Five Books of Moses—Moses. Joshua—Joshua (except for last couple of verses that speak of his death, which were written by Phineas). Judges—Samuel. Samuel—Samuel wrote up until Samuel I 25:1. The rest was written by Gad and Nathan. Kings—Jeremiah. Jeremiah—Jeremiah (and completed by the Men of the Great Assembly*). Ezekiel—Men of the Great Assembly. Isaiah—published by the School of King Hezekiah. Twelve Minor Prophets—published by the Men of the Great Assembly in one scroll. Psalms—David (but includes psalms from others such as Adam, Abraham and Moses). Proverbs—Solomon. Ecclesiastes—Solomon. Song of Songs—Solomon. Job—Moses. Ruth—Samuel. Lamentations—Jeremiah. Esther—published by the Men of the Great Assembly. Daniel—published by the Men of the Great Assembly. Ezra and Nehemiah—Ezra. Book of Chronicles—Ezra (and by Nehemiah from Chronicles II 21:2 and on)


What is Tanach?

Tanach is a Hebrew acronym for Torah, Neviim and Ketuvim.

In “TaNaCh,” “Torah” is the Five Books of Moses, a.k.a. the Chumash; “Neviim,” Hebrew for prophets, is the collected books of the Prophets; and “Ketuvim,” Hebrew for writings, are Scriptures, the remaining books.

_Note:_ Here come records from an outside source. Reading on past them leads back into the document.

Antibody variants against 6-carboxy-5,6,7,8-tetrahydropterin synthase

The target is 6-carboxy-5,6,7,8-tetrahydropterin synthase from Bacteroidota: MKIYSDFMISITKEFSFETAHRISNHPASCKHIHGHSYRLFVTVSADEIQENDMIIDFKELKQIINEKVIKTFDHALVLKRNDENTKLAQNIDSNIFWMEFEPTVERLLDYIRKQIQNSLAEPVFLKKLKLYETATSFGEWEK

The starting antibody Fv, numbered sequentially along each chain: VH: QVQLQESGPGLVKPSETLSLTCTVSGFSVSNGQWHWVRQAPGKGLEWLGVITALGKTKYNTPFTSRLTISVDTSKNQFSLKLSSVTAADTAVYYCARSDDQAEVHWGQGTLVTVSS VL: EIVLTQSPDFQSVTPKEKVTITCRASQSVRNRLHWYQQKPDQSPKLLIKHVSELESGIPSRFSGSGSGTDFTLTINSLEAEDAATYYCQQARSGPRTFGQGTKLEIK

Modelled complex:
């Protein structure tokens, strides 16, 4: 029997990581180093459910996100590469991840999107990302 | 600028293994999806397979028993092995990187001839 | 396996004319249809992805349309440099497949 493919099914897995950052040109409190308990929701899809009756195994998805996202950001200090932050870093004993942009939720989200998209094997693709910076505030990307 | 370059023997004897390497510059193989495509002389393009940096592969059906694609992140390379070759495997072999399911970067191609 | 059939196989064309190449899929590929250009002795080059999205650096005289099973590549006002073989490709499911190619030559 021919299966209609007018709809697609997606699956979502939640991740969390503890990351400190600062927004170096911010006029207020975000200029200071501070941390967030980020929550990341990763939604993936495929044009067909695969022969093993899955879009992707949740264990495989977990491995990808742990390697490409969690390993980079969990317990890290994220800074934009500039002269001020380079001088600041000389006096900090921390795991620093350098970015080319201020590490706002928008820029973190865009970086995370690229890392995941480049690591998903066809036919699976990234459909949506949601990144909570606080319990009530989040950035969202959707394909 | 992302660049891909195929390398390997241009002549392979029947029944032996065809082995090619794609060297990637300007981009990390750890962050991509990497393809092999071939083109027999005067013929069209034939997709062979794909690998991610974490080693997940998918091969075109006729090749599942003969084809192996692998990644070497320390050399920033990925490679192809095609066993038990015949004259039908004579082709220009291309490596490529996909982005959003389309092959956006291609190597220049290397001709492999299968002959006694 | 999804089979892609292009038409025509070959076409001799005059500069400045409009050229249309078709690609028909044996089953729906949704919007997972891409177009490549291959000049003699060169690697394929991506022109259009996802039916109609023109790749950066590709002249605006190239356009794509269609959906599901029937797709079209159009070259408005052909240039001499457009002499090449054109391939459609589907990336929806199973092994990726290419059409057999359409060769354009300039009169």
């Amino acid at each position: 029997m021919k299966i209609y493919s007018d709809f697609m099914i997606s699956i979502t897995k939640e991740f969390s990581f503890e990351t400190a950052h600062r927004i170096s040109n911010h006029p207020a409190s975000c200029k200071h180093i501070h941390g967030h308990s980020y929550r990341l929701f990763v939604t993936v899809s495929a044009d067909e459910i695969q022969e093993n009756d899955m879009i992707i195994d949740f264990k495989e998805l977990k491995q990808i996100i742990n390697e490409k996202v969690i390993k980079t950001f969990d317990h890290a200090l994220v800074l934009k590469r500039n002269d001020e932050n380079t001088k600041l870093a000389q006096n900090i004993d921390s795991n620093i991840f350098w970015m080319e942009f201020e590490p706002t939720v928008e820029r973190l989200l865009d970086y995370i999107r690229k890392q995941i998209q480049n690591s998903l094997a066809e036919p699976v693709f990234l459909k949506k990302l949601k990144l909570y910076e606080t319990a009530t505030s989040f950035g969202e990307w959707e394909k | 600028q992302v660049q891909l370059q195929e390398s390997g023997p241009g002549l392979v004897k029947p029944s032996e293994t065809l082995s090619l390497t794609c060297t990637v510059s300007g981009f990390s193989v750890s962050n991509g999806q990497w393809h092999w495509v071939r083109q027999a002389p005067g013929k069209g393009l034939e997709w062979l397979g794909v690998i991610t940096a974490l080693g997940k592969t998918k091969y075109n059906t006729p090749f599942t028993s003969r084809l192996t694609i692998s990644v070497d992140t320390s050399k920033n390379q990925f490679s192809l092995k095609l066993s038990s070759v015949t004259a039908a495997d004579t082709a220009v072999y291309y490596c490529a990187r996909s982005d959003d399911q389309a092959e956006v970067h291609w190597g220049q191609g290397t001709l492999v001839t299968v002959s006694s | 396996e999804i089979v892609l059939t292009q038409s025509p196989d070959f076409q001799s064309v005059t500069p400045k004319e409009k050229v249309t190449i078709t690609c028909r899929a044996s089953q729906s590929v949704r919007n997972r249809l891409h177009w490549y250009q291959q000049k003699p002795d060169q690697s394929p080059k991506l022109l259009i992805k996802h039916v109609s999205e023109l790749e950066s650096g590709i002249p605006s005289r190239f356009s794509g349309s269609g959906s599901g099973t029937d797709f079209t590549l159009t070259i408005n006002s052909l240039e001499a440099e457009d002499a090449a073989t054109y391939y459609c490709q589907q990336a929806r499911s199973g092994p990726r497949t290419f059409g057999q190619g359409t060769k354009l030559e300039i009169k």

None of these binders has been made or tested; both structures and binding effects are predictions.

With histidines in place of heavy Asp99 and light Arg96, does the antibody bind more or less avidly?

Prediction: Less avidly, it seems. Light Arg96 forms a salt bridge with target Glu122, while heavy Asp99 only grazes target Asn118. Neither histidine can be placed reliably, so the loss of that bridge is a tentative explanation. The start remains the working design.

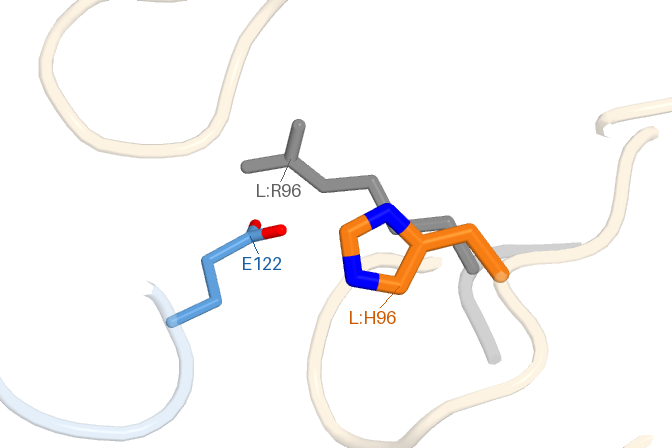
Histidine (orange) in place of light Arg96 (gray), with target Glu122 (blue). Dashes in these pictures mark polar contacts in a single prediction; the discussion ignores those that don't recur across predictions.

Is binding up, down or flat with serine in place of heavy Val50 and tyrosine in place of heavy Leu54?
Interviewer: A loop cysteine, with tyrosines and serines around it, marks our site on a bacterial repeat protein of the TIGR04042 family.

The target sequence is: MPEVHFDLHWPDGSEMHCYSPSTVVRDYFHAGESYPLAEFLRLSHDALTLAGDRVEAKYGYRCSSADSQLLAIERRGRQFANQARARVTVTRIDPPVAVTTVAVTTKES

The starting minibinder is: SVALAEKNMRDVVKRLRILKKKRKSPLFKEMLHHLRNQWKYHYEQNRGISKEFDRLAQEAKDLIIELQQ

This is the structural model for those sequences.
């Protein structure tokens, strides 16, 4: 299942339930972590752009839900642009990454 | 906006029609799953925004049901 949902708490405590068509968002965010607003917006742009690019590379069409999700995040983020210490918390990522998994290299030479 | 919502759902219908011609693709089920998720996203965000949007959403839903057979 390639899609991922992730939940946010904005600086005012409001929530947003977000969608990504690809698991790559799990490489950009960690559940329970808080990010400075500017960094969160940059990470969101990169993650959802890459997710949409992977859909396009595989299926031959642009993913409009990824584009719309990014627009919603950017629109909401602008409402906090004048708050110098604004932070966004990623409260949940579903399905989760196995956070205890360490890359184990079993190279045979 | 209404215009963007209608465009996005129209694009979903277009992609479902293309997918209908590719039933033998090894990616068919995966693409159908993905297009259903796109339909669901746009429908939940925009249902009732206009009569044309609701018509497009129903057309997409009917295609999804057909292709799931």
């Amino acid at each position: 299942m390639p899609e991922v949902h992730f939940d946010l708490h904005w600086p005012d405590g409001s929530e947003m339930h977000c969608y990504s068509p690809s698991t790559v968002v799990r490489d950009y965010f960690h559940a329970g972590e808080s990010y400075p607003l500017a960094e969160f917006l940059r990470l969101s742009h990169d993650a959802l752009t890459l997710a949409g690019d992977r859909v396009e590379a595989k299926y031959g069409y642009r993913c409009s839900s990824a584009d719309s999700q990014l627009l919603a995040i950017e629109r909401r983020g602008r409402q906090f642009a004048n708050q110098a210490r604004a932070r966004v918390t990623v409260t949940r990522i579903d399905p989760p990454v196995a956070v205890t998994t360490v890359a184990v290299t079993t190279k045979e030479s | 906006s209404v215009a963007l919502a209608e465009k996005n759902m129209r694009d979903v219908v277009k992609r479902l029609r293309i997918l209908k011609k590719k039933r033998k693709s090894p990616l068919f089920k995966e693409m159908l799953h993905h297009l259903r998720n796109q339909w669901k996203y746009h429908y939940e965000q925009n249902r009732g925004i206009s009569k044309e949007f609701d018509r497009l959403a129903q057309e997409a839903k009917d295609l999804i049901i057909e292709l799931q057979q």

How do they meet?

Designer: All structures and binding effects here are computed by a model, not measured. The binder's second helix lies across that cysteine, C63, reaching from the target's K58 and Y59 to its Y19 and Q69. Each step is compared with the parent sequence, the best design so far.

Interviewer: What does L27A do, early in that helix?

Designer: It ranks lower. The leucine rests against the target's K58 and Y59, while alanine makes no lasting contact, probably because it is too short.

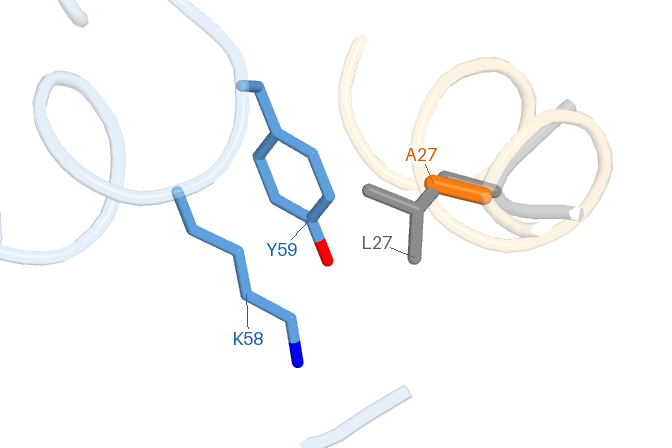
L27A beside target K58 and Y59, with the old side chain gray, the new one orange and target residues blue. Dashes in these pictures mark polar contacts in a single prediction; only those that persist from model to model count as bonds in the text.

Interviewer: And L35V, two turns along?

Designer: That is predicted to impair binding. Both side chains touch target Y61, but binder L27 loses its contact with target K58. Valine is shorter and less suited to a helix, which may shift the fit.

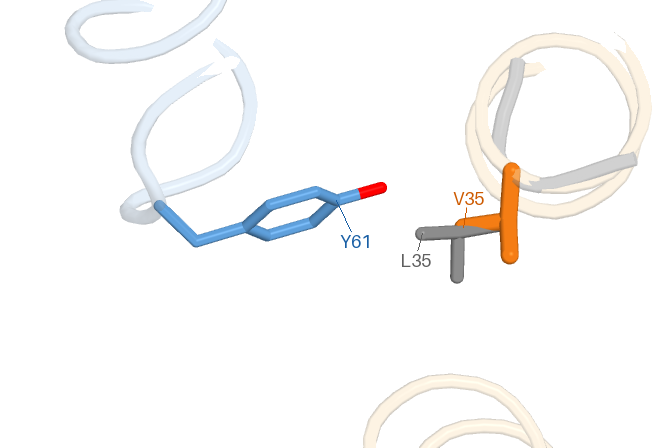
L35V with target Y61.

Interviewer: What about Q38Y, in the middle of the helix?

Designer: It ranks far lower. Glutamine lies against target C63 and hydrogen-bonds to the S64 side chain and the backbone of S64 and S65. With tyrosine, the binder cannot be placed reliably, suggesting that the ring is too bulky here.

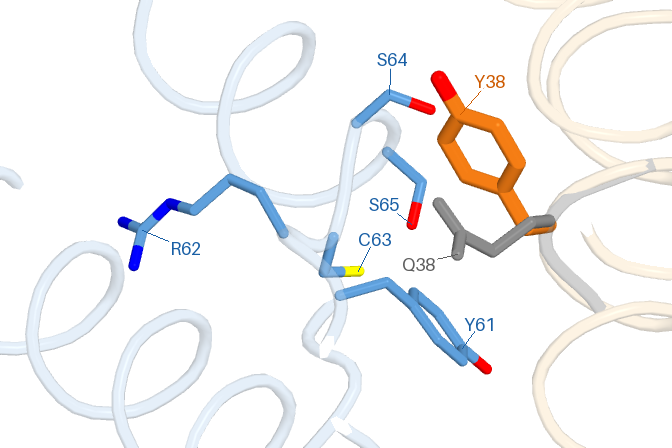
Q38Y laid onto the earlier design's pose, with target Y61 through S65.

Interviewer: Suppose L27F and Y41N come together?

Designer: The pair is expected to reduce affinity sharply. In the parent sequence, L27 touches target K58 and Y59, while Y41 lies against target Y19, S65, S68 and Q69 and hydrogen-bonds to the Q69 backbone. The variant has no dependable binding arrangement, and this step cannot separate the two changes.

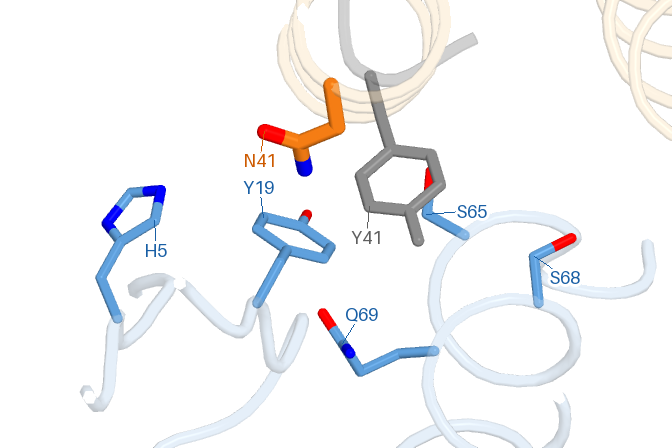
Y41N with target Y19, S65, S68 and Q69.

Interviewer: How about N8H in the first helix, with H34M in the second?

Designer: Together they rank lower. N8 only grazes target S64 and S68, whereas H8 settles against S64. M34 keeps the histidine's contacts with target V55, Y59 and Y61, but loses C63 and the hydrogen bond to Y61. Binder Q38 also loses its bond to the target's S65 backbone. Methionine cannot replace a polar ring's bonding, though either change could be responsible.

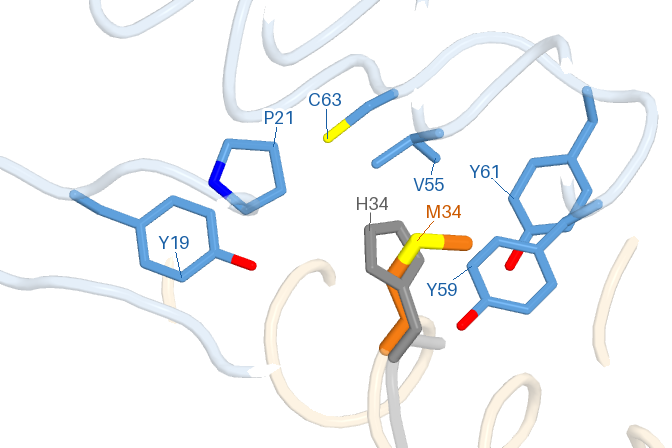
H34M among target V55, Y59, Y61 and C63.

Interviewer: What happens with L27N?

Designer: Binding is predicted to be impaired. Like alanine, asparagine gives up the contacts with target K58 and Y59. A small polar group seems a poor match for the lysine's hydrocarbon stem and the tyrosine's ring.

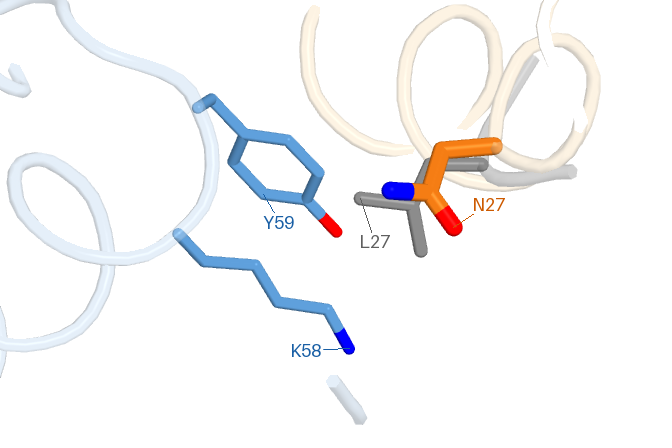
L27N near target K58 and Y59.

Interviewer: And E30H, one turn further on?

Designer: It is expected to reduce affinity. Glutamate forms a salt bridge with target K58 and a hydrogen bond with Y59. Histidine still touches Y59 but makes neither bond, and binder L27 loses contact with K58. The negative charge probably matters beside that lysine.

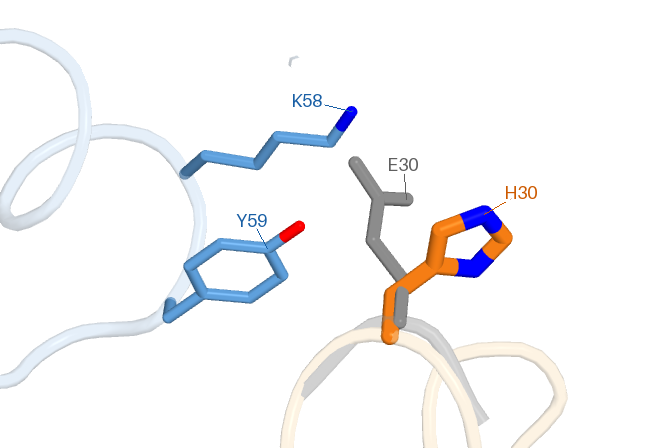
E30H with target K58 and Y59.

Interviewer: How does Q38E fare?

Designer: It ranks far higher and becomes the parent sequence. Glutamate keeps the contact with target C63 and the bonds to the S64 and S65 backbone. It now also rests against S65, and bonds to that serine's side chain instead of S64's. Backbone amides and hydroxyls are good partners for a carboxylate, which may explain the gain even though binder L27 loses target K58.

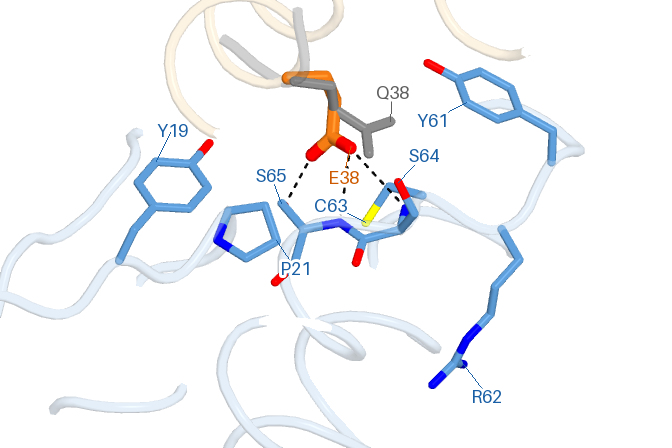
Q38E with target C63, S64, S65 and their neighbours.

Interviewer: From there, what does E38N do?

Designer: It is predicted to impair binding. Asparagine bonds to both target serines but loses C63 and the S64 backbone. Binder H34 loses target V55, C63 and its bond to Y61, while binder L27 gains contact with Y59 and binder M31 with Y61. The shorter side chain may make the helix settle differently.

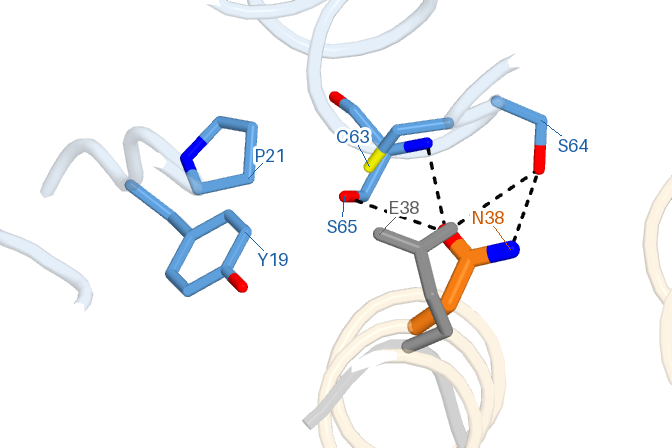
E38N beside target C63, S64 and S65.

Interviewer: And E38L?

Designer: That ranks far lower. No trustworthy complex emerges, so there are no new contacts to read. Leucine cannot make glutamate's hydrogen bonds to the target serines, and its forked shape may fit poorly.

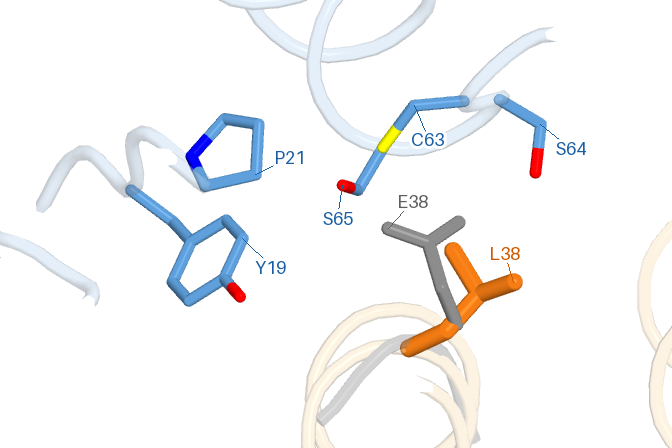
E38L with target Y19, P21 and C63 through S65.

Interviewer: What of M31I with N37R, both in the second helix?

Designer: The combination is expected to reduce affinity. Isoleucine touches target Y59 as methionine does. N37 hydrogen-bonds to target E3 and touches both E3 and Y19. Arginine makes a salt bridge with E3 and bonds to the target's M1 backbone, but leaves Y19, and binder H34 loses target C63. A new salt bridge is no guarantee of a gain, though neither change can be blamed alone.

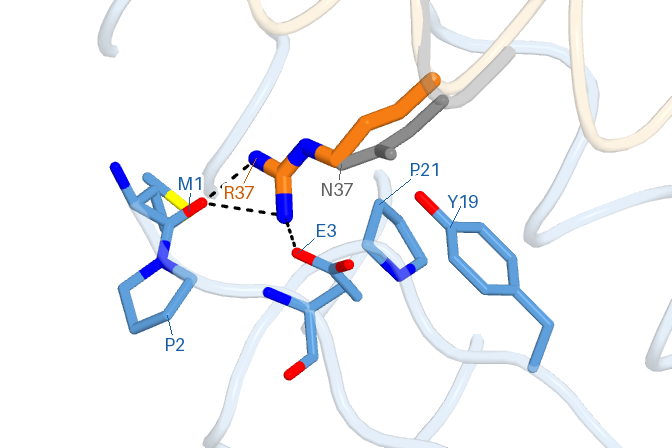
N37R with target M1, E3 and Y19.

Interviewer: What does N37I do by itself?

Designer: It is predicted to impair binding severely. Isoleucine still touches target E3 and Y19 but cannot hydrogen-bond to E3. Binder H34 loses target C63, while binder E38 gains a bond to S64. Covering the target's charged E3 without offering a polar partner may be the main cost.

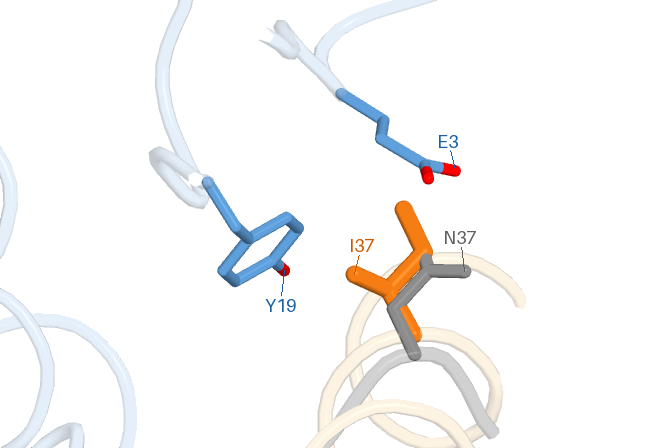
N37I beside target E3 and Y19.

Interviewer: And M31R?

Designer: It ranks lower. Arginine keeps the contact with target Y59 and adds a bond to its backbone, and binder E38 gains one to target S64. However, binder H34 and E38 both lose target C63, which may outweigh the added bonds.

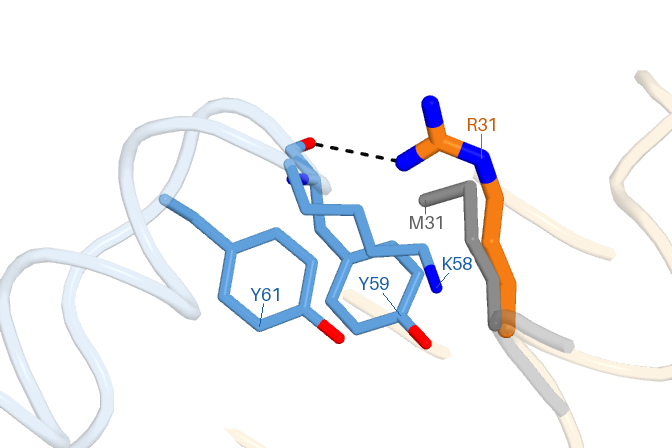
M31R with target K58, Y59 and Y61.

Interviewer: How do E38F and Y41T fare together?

The purpose of Tanach is as manifold as its parts: the Torah is G-d’s ideas on how to live life in book form. The Torah is the Jew’s Life Manual. Neviim represents the blood and sweat and tears of the Prophets’ leadership over a period of 920 years, beginning with Joshua and ending with Ezra. Though the last of these recorded Prophets died long ago, their prophecies still apply today. While many of their prophecies were immediately applicable, many are about Moshiach, the most fundamental Jewish belief. And Ketuvim are the collected writings of Moses (the Book of Job), Kings David (Psalms) and Solomon (Proverbs, the Song of Songs, Ecclesiastes), the prophets Samuel (the Scroll of Ruth) Jeremiah (the Scroll of Lamentations) and Daniel (the Book of Daniel), and the Men of the Great Assembly (the Scroll of Esther).